Tatsumiya Yoichiro: A young official in the Ministry of Finance. He participates in the Imperial Capital Remodeling Plan and witnesses the rapid changes in urban development that have taken place in history since the end of the Ming Dynasty to the Taisho Period.

Tatsumiya Yukari: Tatsumiya is Yoichiro's younger sister. She has severe hysterical symptoms and spiritual powers that cause her to become embroiled in many strange occurrences.  She becomes mentally ill and is treated by Dr. Morita. The seeds of resentment and revenge that were sown in the imperial capital's distant past bloom in her.

Narutaki Junichi: Narutaki Junichi has a Bachelor of Science degree. He is an old friend of Tatsumiya Yoichiro and is enrolled in the Faculty of Science program at Tokyo Imperial University. He desperately tries to save Tatsumiya Yukari from a dangerous situation, but is mysteriously murdered.

Hirai Yasumasa: A member of an old family that practiced traditional magic, including divination and fortune-telling. He fought his sworn enemy with all his secret arts, but committed suicide after Emperor Meiji passed away. There was a warrior with the same name who served the demon-slaying hero Minamoto no Yorimitsu. Coincidentally, he experienced the Meiji version of the "Rashomon no Oni" incident. (After Minamoto no Yorimitsu an enemy, he held a banquet. During the banquet, one of his guests mentioned that there was an oni (or demon) at Rashōmon, one of the city gates. One of Yorimitsu's other guests, Watanabe no Tsuna, said there was no logical basis for an demon to dwell inside the imperial city, so he decided to go check. He armed himself with armor, a helmet, and his ancestral blade and rode out on a horse all by himself to Rashōmon without anyone accompanying him.
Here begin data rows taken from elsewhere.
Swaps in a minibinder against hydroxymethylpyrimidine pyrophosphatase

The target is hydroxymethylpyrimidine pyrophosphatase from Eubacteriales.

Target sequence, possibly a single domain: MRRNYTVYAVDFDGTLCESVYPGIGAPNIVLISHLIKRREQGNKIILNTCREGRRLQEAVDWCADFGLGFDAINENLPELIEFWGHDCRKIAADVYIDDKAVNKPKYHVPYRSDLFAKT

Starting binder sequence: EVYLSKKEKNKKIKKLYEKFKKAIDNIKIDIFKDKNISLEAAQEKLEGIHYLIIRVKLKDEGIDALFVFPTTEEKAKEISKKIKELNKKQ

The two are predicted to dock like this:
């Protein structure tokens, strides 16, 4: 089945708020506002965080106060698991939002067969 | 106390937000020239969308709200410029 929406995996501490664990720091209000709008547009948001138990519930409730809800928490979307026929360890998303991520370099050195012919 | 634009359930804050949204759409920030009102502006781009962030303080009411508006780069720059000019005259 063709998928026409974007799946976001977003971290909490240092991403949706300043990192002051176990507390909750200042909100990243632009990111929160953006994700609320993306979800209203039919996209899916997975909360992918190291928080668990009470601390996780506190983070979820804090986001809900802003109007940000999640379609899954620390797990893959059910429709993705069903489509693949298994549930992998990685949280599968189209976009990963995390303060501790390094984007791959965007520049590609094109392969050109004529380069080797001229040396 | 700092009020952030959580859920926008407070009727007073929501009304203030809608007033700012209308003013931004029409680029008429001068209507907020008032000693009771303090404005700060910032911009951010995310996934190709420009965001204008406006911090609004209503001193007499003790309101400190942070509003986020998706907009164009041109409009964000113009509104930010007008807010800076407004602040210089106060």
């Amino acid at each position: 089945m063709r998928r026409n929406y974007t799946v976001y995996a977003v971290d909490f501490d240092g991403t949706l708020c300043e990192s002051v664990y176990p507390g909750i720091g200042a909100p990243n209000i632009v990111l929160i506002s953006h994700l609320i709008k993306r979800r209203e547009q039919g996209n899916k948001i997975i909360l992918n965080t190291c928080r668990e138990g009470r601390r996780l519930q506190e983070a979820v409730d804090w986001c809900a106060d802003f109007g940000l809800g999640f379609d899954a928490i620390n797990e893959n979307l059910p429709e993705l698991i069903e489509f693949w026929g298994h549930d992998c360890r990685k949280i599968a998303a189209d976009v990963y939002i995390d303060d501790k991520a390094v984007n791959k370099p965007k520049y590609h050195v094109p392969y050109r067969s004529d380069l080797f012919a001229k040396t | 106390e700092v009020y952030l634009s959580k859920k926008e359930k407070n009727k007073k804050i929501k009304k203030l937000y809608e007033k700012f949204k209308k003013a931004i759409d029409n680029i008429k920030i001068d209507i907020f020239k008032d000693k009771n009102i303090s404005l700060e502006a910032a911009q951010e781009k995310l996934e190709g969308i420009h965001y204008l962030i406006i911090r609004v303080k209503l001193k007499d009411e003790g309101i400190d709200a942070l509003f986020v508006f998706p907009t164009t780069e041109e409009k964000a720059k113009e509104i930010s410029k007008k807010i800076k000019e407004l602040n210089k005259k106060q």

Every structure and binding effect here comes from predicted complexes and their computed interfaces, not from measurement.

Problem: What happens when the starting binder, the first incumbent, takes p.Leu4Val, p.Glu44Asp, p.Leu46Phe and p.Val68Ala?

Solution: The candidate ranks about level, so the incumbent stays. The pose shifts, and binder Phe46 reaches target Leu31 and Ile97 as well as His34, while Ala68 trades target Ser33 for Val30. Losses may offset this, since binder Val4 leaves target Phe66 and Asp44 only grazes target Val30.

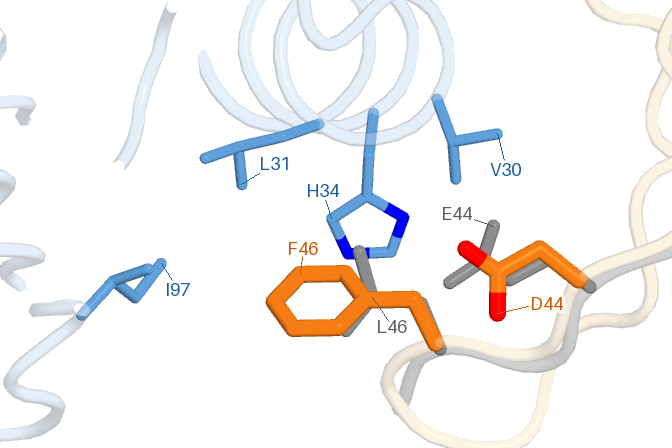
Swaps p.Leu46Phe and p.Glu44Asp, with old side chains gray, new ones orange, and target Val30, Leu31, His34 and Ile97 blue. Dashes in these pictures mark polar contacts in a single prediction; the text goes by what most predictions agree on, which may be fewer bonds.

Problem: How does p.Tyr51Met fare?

As the gate came into view, there was a gust of sudden wind, and the horse stopped moving. As Tsuna dismounted from his horse and headed towards the gate, a demon appeared from behind him and caught his helmet. Tsuna cut at it with his blade without delay, but his helmet was stolen. Tsuna cut off one of the demon's arms in retaliation.)
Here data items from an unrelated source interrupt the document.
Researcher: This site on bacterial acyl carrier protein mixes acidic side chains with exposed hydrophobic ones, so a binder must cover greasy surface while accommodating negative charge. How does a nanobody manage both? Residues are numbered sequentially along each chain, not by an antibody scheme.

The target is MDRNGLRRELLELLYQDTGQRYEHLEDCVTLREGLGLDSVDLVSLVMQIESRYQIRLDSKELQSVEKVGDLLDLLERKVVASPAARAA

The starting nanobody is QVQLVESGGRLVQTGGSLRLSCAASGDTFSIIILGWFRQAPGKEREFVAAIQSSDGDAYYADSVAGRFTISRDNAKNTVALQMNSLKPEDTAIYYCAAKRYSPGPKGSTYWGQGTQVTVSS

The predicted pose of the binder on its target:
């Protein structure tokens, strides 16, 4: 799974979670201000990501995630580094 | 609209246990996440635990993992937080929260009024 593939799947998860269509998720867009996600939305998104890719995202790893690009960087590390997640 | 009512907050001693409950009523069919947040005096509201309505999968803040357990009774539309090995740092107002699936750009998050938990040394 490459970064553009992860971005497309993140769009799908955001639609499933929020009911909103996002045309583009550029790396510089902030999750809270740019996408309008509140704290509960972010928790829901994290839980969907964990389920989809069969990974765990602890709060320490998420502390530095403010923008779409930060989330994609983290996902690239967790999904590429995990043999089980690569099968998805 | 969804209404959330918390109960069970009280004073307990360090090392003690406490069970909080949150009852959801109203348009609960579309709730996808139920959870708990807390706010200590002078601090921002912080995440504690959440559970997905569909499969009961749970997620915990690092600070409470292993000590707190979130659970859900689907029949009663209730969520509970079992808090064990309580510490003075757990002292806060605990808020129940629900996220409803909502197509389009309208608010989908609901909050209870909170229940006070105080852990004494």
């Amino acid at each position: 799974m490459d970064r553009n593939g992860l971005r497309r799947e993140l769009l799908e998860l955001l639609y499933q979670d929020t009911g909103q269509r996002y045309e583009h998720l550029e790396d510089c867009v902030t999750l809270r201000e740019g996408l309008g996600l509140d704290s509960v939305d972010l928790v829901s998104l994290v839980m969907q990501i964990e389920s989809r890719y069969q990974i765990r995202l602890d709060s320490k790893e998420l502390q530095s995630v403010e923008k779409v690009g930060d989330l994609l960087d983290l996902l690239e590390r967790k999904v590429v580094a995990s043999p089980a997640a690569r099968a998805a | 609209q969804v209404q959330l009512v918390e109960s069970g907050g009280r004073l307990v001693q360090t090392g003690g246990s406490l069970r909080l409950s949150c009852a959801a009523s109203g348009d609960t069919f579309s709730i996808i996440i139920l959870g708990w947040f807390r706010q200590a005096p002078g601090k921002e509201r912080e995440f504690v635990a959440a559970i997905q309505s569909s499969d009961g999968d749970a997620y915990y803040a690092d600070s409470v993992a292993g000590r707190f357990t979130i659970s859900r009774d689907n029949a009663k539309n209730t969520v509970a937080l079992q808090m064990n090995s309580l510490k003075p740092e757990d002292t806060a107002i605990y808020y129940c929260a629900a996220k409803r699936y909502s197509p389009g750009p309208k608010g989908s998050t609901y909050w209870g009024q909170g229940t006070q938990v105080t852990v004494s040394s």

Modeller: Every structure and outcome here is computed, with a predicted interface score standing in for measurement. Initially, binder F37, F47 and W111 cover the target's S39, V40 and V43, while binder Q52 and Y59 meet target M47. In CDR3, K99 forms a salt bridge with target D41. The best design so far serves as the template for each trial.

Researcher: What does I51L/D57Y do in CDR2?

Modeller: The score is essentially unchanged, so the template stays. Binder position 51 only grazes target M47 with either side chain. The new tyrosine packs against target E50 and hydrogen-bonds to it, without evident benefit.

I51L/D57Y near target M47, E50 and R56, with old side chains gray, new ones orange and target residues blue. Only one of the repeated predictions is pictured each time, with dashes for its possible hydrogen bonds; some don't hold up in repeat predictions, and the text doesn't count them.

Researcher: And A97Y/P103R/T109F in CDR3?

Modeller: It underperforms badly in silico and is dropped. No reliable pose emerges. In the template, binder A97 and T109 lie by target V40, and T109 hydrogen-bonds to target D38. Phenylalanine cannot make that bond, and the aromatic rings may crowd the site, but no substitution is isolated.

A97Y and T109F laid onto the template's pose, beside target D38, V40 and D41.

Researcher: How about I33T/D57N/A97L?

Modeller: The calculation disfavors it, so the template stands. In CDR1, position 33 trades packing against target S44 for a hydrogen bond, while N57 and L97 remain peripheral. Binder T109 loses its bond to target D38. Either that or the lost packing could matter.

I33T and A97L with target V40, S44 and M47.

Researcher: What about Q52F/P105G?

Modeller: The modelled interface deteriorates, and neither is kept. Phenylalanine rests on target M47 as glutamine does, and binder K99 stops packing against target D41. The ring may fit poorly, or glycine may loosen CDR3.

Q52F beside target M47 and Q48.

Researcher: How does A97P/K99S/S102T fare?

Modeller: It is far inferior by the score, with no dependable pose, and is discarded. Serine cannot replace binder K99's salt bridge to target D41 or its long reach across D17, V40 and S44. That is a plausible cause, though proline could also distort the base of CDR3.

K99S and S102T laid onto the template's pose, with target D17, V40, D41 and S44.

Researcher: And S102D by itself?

Kōhō: A woman who believes in Cheondoism, an indigenous Korean religion that combines elements of Confucianism, Buddhism, Taoism, shamanism, and Roman Catholicism.

Inkaku
: A young man who belongs to the Triad, a secret Chinese society usually associated with organized crime.

Katō Yasunori: Army Second Lieutenant, later promoted to Lieutenant. He summoned vengeful spirits to the imperial capital. He is well versed in ancient magic and sorcery and can manipulate invisible demons called shikigami. His specialty lies in curses. What is his true purpose in kidnapping Tatsumiya Yukari? The fate of the imperial capital is in the hands of this mysterious character.